## What to produce
Report, from the records below, every line where the word "predictions" appears.

## Data provided
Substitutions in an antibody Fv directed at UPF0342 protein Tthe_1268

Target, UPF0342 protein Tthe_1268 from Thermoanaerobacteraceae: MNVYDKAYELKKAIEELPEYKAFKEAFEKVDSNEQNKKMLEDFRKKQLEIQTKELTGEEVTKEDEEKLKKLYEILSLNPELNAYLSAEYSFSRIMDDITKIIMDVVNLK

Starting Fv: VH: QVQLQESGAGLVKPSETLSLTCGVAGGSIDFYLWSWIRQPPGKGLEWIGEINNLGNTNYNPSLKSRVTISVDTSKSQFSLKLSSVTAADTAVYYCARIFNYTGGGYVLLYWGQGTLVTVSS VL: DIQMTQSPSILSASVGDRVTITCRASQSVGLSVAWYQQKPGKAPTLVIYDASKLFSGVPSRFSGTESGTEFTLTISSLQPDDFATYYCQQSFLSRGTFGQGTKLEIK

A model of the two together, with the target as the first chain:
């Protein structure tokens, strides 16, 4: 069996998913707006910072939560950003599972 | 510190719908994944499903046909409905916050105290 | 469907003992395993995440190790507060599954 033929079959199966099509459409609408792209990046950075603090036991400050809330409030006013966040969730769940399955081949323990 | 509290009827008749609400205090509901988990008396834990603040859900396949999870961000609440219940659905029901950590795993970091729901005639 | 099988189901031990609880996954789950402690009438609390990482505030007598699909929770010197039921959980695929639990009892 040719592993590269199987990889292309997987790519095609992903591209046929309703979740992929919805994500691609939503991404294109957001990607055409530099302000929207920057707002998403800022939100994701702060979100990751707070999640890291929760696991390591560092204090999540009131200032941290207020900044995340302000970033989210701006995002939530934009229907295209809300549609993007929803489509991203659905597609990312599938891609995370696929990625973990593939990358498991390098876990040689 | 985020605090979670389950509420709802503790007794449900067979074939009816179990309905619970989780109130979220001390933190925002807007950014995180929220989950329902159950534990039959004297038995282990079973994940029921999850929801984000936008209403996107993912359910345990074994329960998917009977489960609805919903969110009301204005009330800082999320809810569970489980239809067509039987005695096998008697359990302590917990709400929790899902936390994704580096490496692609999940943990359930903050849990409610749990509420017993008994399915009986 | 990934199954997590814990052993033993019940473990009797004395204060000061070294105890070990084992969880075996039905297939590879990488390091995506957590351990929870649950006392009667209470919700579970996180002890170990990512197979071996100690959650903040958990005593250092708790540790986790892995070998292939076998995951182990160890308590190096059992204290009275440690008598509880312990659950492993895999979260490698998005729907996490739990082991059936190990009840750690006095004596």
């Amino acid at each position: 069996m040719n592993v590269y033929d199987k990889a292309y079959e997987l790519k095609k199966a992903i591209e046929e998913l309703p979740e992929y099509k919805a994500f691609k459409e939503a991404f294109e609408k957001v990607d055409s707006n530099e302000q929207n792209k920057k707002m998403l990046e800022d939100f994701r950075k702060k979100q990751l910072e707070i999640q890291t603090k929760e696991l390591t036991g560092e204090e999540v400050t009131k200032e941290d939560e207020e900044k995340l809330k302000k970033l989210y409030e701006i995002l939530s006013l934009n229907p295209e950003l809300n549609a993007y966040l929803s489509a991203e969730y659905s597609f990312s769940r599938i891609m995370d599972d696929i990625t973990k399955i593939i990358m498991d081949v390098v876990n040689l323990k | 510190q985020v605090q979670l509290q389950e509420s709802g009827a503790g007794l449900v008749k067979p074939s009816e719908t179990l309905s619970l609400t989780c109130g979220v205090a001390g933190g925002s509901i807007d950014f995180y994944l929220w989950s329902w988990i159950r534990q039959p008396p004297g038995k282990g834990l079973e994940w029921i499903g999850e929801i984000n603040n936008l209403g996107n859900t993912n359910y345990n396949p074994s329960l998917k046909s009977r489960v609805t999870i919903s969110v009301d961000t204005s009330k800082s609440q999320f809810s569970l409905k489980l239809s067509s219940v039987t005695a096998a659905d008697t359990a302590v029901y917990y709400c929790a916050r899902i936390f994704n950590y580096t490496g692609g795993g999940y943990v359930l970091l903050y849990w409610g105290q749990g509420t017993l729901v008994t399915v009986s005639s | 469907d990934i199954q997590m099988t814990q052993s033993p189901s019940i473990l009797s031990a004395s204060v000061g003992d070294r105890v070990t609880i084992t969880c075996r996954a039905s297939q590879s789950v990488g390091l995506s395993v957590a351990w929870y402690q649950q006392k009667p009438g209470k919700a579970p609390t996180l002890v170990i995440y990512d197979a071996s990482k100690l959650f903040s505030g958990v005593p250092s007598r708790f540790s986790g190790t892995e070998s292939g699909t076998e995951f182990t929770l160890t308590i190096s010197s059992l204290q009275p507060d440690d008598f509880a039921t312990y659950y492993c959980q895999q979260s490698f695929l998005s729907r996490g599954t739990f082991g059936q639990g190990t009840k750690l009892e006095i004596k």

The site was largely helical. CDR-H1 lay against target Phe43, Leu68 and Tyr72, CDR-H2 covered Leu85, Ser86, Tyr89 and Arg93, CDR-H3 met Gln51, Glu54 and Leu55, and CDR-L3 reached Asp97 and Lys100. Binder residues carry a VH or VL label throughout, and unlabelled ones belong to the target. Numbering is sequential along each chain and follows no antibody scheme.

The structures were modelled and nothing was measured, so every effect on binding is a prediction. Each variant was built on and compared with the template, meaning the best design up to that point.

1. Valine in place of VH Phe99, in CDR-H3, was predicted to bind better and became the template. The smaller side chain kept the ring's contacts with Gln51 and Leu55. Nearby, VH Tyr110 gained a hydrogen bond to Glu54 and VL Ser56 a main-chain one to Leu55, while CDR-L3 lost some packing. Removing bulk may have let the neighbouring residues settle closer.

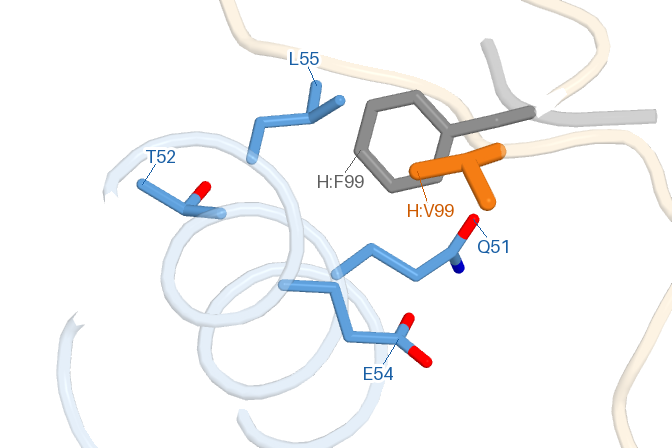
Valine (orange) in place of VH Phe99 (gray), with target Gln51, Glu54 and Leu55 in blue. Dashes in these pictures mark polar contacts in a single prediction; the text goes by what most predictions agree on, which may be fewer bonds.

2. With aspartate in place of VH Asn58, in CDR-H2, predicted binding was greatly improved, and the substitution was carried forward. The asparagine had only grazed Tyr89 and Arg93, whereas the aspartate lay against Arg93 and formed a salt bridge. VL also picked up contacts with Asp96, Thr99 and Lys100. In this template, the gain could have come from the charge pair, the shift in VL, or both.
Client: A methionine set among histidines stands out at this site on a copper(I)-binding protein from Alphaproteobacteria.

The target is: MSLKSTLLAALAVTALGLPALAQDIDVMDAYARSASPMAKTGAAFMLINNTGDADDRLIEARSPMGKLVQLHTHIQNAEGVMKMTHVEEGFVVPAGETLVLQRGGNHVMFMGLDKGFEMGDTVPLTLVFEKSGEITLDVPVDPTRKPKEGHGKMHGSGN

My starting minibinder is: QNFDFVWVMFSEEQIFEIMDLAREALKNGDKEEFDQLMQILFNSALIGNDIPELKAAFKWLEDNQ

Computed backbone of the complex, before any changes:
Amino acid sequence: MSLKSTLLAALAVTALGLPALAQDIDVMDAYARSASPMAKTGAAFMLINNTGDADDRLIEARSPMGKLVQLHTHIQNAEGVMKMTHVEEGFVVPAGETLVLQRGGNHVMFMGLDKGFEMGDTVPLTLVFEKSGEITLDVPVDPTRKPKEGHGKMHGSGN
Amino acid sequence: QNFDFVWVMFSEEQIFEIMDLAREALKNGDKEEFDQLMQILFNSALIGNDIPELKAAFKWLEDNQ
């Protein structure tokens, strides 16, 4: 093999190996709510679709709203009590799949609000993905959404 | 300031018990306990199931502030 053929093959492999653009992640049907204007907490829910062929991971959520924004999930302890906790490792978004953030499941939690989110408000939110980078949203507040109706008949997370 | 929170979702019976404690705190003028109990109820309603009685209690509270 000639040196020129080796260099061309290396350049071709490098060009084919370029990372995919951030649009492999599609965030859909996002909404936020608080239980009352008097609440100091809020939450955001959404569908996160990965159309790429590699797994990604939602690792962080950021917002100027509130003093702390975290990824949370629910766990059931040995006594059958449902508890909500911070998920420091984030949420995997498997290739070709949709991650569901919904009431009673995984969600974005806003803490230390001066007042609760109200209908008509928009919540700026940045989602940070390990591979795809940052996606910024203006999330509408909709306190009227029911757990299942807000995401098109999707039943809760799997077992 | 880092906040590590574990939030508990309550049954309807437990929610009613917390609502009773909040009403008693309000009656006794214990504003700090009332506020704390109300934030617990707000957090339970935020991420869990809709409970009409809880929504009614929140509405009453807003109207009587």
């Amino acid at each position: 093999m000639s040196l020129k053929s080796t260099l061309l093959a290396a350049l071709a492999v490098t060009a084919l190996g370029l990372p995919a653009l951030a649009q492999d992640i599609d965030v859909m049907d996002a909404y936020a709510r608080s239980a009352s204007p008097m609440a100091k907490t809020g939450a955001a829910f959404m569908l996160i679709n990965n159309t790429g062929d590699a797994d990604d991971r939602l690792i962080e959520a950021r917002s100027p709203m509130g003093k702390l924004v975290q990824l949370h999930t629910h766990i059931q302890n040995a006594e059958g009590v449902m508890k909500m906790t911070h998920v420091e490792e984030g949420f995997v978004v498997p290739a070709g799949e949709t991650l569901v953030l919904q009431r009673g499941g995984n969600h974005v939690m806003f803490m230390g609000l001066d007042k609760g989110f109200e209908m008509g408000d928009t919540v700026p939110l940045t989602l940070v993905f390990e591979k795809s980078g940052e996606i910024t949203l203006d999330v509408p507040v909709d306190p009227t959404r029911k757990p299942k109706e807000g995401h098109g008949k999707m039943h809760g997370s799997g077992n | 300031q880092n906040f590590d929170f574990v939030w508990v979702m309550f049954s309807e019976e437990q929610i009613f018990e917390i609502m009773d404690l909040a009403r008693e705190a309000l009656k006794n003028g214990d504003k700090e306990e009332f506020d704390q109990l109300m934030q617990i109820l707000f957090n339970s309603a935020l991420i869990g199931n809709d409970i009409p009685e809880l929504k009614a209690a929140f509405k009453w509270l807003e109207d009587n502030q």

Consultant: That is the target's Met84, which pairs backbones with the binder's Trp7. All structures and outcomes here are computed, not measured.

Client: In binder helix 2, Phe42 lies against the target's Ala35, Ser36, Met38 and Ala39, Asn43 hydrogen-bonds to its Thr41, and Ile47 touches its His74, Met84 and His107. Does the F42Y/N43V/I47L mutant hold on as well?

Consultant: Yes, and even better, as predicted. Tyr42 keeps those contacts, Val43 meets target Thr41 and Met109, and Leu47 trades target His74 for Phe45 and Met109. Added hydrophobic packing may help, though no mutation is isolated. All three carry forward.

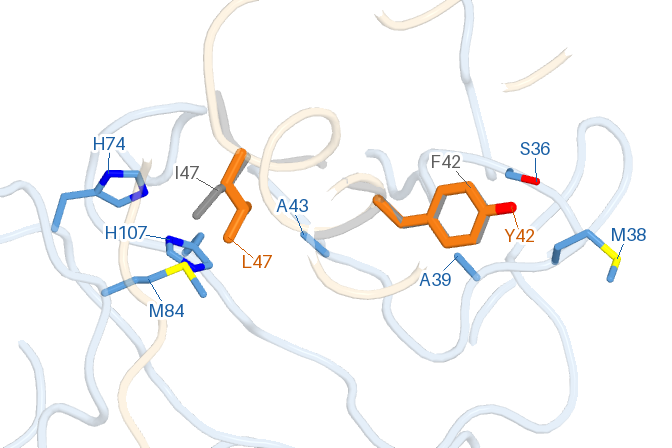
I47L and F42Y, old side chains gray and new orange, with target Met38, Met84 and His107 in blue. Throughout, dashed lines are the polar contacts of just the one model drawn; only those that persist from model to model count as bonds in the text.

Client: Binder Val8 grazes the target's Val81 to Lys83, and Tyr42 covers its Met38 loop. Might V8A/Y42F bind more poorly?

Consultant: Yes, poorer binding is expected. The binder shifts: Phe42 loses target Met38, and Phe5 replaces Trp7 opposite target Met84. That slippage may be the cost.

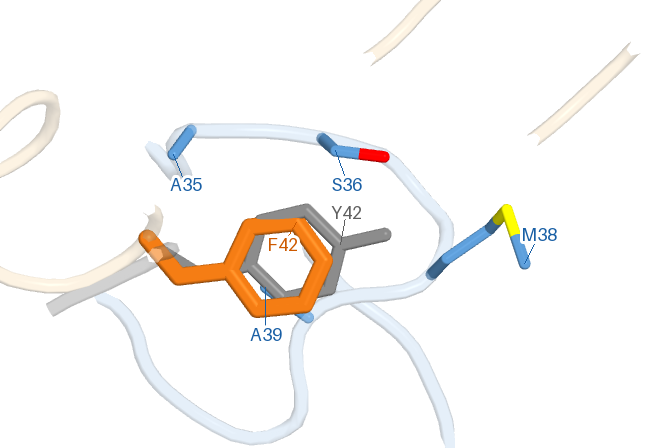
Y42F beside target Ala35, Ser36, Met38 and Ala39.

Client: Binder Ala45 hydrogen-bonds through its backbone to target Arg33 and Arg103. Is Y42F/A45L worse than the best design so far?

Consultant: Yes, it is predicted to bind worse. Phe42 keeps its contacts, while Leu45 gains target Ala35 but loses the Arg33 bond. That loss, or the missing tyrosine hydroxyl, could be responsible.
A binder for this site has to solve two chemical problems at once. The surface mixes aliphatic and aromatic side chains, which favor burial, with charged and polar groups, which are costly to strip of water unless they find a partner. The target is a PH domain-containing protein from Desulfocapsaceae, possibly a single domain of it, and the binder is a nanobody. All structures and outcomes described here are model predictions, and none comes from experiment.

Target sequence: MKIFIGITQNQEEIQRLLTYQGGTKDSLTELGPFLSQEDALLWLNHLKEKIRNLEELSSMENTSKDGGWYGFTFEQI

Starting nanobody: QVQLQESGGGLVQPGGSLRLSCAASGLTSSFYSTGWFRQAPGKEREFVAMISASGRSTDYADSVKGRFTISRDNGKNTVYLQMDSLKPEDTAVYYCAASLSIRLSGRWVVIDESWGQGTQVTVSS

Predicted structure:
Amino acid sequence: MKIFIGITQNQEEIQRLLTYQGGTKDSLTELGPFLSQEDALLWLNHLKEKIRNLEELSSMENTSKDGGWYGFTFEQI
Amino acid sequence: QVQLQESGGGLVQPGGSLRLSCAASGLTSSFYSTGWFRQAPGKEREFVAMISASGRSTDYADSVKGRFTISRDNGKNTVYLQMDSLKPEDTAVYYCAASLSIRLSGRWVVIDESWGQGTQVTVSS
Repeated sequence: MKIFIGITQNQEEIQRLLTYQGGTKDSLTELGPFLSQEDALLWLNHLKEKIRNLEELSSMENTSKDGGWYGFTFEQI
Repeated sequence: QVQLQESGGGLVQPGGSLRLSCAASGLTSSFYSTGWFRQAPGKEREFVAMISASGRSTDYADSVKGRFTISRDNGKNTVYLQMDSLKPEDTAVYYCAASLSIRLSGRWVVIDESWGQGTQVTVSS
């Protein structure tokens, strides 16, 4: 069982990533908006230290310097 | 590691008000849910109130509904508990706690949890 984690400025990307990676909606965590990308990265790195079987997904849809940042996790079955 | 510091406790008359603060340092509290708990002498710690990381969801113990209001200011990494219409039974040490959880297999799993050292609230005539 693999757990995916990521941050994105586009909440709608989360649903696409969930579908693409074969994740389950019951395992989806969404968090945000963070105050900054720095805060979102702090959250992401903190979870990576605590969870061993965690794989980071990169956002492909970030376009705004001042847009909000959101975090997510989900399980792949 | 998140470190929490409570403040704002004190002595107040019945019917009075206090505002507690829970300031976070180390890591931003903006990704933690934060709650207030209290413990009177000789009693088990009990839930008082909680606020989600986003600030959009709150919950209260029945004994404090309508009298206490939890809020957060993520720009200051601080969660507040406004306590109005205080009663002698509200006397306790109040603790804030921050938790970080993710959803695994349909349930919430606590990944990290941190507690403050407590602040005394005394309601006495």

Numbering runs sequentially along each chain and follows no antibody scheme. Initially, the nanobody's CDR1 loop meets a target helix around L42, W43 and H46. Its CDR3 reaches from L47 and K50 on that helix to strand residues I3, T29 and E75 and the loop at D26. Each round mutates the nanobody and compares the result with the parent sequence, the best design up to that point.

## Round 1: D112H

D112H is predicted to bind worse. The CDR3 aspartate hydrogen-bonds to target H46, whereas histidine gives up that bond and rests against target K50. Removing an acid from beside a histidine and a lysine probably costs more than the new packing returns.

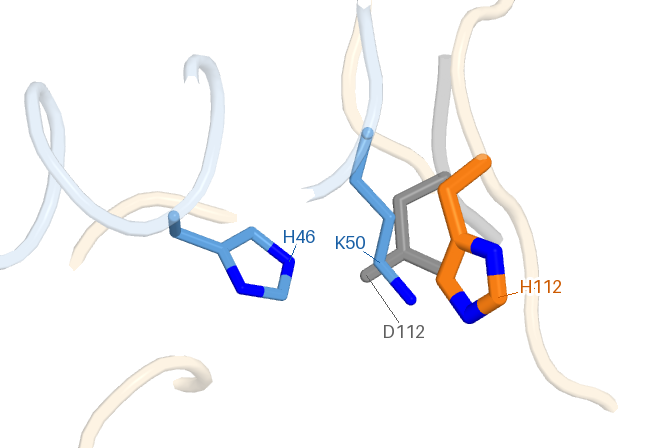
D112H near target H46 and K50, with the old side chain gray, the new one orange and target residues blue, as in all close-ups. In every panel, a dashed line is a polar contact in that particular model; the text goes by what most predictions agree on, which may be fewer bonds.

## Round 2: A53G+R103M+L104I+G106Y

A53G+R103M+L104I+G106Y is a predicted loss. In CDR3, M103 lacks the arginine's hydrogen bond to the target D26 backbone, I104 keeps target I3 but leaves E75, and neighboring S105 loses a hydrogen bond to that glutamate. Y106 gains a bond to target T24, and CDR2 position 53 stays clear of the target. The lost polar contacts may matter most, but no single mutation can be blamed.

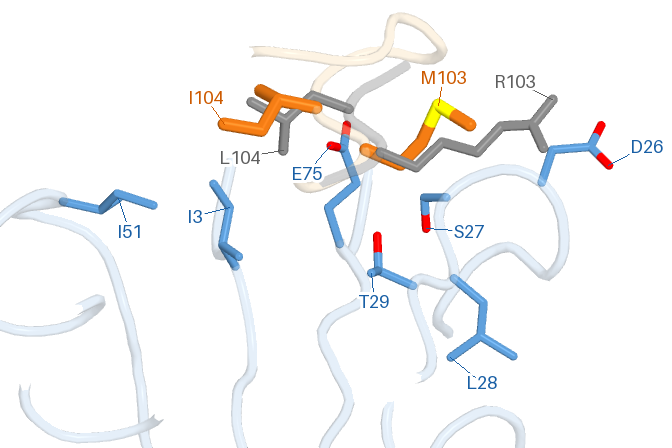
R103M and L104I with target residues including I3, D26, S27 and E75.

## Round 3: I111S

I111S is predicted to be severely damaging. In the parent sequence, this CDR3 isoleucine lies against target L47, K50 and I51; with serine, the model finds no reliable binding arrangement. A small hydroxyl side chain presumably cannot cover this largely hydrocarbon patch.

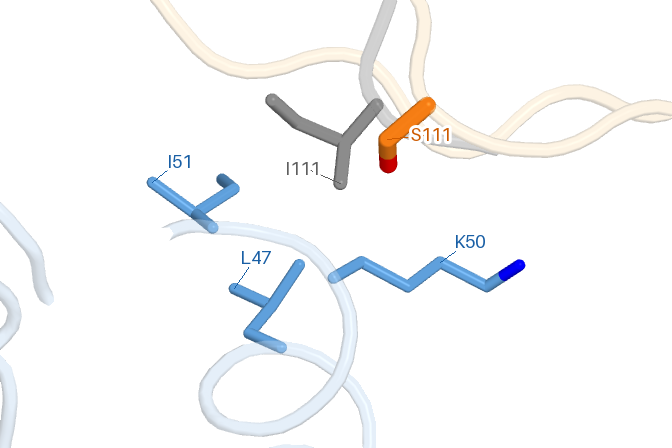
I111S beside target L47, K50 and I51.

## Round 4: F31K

## Worked solution
Valine (orange) in place of VH Phe99 (gray), with target Gln51, Glu54 and Leu55 in blue. Dashes in these pictures mark polar contacts in a single prediction; the text goes by what most predictions agree on, which may be fewer bonds.
A binder for this site has to solve two chemical problems at once. The surface mixes aliphatic and aromatic side chains, which favor burial, with charged and polar groups, which are costly to strip of water unless they find a partner. The target is a PH domain-containing protein from Desulfocapsaceae, possibly a single domain of it, and the binder is a nanobody. All structures and outcomes described here are model predictions, and none comes from experiment.
D112H near target H46 and K50, with the old side chain gray, the new one orange and target residues blue, as in all close-ups. In every panel, a dashed line is a polar contact in that particular model; the text goes by what most predictions agree on, which may be fewer bonds.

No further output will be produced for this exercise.